- Dataset records:

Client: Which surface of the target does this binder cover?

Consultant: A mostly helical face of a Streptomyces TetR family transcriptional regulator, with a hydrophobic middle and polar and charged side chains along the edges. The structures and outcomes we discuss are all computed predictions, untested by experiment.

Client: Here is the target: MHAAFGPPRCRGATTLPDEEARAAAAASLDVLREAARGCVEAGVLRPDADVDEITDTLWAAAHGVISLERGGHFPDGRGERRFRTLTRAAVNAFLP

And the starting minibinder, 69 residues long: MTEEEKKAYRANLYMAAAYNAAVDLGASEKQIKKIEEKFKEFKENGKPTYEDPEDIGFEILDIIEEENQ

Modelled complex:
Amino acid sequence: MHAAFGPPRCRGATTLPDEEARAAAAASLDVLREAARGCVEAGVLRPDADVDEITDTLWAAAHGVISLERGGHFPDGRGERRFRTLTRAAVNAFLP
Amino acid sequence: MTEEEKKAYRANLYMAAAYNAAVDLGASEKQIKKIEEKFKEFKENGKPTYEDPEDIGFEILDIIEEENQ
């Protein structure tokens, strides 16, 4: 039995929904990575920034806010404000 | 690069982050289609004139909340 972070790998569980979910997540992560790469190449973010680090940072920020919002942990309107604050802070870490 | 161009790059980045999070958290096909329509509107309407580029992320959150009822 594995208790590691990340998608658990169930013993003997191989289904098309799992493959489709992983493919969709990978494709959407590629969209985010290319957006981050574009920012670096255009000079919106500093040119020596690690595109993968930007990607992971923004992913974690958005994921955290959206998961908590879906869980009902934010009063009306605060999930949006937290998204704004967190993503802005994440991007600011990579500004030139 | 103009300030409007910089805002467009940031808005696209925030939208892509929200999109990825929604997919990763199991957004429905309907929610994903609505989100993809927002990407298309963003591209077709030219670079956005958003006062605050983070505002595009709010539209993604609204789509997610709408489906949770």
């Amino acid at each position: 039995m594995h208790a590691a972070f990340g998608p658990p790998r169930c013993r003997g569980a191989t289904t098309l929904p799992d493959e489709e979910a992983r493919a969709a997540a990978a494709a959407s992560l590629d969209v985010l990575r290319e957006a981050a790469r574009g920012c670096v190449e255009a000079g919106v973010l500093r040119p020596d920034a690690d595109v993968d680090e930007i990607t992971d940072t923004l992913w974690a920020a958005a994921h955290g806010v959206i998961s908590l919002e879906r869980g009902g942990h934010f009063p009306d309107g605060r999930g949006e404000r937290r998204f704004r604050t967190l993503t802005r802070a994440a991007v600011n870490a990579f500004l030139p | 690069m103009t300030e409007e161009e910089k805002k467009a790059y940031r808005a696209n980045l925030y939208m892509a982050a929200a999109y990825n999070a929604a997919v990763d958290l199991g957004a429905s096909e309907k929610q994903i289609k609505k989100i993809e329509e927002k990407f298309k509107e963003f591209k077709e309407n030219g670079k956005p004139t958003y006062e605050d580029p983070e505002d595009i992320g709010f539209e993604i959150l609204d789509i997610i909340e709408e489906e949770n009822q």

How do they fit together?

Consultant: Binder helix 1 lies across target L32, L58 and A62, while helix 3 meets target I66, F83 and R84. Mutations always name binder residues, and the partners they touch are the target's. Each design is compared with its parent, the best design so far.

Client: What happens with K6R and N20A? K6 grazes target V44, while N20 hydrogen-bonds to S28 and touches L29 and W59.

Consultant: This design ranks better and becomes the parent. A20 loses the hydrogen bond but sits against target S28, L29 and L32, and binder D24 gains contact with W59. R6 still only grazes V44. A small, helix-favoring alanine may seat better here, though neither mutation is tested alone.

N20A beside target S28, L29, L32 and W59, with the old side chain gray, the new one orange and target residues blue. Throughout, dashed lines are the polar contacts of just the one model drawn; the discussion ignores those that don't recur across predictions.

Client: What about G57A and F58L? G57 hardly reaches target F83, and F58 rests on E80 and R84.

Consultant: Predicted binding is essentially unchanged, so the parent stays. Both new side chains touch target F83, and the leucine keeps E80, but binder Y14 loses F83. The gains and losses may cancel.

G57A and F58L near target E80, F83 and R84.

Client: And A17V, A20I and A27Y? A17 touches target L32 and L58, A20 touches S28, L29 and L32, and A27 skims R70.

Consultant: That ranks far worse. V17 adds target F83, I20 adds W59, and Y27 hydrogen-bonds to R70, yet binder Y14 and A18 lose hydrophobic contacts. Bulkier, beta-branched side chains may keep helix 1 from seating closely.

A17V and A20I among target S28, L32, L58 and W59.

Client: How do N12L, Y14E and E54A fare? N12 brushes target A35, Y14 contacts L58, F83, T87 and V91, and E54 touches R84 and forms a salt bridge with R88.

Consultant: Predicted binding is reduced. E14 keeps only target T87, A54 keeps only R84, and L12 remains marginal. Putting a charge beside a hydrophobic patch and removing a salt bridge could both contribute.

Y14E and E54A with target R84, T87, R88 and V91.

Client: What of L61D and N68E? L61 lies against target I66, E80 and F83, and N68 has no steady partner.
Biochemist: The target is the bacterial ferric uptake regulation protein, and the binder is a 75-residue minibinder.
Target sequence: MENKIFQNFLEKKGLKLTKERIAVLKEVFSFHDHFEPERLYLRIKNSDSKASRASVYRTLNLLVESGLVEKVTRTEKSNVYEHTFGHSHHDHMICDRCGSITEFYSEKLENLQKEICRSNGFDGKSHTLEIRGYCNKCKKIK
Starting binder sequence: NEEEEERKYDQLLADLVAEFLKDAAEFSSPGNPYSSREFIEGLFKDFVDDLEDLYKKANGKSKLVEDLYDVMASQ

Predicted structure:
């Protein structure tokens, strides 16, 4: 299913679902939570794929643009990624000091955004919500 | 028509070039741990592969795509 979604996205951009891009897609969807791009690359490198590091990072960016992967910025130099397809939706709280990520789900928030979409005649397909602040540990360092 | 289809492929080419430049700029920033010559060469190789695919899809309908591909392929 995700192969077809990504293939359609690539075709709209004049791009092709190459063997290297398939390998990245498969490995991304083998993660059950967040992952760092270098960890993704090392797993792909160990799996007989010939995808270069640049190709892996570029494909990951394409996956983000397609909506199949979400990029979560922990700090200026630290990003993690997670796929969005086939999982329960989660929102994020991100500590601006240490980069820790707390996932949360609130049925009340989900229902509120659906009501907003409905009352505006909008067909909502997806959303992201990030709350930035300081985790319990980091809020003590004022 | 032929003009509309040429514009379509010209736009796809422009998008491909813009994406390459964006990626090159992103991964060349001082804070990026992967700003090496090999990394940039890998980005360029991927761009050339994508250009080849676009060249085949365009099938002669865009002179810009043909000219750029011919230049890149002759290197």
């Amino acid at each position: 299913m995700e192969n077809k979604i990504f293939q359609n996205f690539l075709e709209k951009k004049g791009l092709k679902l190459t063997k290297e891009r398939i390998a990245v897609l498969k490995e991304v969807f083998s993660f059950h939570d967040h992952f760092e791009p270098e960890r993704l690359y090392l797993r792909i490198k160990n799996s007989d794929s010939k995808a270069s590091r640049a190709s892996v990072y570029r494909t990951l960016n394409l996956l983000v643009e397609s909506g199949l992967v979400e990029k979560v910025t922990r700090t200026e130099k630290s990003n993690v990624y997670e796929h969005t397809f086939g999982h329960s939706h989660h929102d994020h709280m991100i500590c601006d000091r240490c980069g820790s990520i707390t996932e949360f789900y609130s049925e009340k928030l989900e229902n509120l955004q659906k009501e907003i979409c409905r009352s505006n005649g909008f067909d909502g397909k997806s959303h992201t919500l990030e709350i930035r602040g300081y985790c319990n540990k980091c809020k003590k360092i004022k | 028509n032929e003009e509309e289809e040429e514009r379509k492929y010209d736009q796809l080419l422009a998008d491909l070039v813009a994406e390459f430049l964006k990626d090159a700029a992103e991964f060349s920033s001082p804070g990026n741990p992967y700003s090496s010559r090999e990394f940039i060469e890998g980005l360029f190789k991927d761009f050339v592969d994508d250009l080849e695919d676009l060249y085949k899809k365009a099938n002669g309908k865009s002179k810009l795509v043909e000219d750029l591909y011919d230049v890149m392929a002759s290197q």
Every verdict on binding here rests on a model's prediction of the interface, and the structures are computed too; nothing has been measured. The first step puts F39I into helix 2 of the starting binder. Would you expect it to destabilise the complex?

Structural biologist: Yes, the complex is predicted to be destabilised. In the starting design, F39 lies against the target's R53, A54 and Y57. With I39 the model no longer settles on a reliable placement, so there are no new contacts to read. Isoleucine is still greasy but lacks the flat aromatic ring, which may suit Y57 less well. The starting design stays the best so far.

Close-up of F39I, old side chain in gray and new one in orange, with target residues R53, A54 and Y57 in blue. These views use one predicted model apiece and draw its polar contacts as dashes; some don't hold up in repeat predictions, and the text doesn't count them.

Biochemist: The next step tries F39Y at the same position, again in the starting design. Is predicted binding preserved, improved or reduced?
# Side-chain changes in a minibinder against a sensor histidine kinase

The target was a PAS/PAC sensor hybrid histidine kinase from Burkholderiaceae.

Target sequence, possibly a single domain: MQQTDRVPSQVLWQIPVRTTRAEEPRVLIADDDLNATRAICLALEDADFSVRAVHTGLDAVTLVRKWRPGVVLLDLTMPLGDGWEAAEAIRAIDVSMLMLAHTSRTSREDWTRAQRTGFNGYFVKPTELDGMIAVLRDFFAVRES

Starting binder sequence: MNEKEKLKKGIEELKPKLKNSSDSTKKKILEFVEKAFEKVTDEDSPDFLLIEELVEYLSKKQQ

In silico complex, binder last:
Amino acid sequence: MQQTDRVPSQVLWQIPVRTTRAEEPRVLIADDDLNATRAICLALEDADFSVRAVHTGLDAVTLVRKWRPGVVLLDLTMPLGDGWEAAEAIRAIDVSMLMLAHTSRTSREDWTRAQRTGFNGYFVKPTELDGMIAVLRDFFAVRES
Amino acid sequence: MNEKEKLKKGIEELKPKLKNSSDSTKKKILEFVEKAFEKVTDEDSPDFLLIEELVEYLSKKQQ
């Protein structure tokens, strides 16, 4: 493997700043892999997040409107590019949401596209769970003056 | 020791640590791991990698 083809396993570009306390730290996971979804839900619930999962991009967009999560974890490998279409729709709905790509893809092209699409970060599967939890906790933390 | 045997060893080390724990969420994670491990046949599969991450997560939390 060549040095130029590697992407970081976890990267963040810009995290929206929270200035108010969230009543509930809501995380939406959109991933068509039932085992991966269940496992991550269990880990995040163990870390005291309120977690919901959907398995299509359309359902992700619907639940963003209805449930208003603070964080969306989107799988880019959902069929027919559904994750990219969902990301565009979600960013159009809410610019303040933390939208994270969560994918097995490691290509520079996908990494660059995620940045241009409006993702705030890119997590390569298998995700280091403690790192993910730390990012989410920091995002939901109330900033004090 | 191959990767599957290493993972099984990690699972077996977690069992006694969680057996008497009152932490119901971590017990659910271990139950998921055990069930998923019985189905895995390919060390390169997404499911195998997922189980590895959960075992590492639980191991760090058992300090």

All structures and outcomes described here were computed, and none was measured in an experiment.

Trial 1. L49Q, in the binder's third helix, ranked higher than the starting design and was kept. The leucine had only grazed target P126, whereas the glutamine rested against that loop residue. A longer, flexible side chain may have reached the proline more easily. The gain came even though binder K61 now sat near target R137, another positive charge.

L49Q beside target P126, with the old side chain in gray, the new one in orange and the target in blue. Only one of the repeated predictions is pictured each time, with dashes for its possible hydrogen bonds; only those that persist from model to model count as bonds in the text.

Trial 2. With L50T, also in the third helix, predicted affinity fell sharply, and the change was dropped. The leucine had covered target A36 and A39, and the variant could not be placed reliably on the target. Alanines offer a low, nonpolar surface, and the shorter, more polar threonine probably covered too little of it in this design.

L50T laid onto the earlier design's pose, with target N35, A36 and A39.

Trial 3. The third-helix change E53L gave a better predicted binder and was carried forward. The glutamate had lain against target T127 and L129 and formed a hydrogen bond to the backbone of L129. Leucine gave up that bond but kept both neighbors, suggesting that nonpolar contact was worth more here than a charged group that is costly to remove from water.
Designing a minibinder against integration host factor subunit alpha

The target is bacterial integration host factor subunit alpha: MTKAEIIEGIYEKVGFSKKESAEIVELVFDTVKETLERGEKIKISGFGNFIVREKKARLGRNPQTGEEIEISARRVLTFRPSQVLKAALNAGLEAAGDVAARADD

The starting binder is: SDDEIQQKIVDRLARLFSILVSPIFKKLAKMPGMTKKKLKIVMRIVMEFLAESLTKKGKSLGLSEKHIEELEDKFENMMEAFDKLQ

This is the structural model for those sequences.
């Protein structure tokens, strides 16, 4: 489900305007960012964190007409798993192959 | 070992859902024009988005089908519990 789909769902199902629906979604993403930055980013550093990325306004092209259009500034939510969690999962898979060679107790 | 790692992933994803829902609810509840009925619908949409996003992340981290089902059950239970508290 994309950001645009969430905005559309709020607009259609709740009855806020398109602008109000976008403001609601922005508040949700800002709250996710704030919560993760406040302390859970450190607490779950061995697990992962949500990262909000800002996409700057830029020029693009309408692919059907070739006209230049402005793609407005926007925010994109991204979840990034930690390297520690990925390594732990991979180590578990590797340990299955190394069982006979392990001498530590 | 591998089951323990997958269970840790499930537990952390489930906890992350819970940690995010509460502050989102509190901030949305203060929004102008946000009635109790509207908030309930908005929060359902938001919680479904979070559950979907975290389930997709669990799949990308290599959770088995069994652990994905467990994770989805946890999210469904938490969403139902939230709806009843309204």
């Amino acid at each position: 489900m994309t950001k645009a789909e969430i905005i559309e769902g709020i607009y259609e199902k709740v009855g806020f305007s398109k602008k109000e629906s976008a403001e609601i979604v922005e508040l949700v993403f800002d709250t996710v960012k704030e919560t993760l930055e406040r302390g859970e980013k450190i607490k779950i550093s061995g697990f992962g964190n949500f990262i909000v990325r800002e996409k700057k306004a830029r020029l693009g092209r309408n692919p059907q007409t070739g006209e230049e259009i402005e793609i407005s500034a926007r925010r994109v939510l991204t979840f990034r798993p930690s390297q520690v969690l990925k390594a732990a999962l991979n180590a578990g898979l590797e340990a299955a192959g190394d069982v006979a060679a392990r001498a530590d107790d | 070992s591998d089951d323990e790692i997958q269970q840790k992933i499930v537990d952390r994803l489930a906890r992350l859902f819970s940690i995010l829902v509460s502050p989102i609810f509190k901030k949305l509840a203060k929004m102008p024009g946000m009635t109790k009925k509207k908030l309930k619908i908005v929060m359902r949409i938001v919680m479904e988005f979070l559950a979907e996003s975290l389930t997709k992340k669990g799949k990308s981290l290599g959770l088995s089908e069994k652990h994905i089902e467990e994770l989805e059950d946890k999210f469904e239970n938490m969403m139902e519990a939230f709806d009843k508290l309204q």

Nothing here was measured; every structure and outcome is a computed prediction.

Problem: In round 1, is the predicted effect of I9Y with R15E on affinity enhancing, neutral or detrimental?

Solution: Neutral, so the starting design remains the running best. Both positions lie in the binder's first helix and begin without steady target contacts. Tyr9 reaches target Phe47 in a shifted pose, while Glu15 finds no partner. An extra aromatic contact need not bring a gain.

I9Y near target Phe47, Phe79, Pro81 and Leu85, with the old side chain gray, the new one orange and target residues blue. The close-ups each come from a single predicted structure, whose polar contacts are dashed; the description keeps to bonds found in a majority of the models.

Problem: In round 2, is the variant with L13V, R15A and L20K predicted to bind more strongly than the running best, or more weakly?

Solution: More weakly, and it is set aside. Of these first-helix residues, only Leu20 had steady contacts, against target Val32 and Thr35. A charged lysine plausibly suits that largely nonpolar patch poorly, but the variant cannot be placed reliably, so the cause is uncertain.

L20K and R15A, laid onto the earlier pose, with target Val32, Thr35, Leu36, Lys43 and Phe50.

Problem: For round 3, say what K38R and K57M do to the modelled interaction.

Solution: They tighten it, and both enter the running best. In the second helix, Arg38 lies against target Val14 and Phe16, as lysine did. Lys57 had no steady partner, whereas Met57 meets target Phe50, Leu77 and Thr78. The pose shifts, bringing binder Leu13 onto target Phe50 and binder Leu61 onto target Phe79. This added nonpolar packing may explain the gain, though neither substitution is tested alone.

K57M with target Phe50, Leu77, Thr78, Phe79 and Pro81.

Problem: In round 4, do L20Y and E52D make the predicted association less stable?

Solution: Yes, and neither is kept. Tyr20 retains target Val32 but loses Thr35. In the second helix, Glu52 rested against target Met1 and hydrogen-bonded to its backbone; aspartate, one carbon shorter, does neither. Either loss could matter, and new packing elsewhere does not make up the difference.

- Exercise directions:
Look above for the line with "Designing a minibinder"; retype exactly that line, every line after it up to the line with "16, 4: 489900305007960012964190007409798993192959", and that line too, nothing else.

- Answer space:
Designing a minibinder against integration host factor subunit alpha

The target is bacterial integration host factor subunit alpha: MTKAEIIEGIYEKVGFSKKESAEIVELVFDTVKETLERGEKIKISGFGNFIVREKKARLGRNPQTGEEIEISARRVLTFRPSQVLKAALNAGLEAAGDVAARADD

The starting binder is: SDDEIQQKIVDRLARLFSILVSPIFKKLAKMPGMTKKKLKIVMRIVMEFLAESLTKKGKSLGLSEKHIEELEDKFENMMEAFDKLQ

This is the structural model for those sequences.
């Protein structure tokens, strides 16, 4: 489900305007960012964190007409798993192959 | 070992859902024009988005089908519990 789909769902199902629906979604993403930055980013550093990325306004092209259009500034939510969690999962898979060679107790 | 790692992933994803829902609810509840009925619908949409996003992340981290089902059950239970508290 994309950001645009969430905005559309709020607009259609709740009855806020398109602008109000976008403001609601922005508040949700800002709250996710704030919560993760406040302390859970450190607490779950061995697990992962949500990262909000800002996409700057830029020029693009309408692919059907070739006209230049402005793609407005926007925010994109991204979840990034930690390297520690990925390594732990991979180590578990590797340990299955190394069982006979392990001498530590 | 591998089951323990997958269970840790499930537990952390489930906890992350819970940690995010509460502050989102509190901030949305203060929004102008946000009635109790509207908030309930908005929060359902938001919680479904979070559950979907975290389930997709669990799949990308290599959770088995069994652990994905467990994770989805946890999210469904938490969403139902939230709806009843309204």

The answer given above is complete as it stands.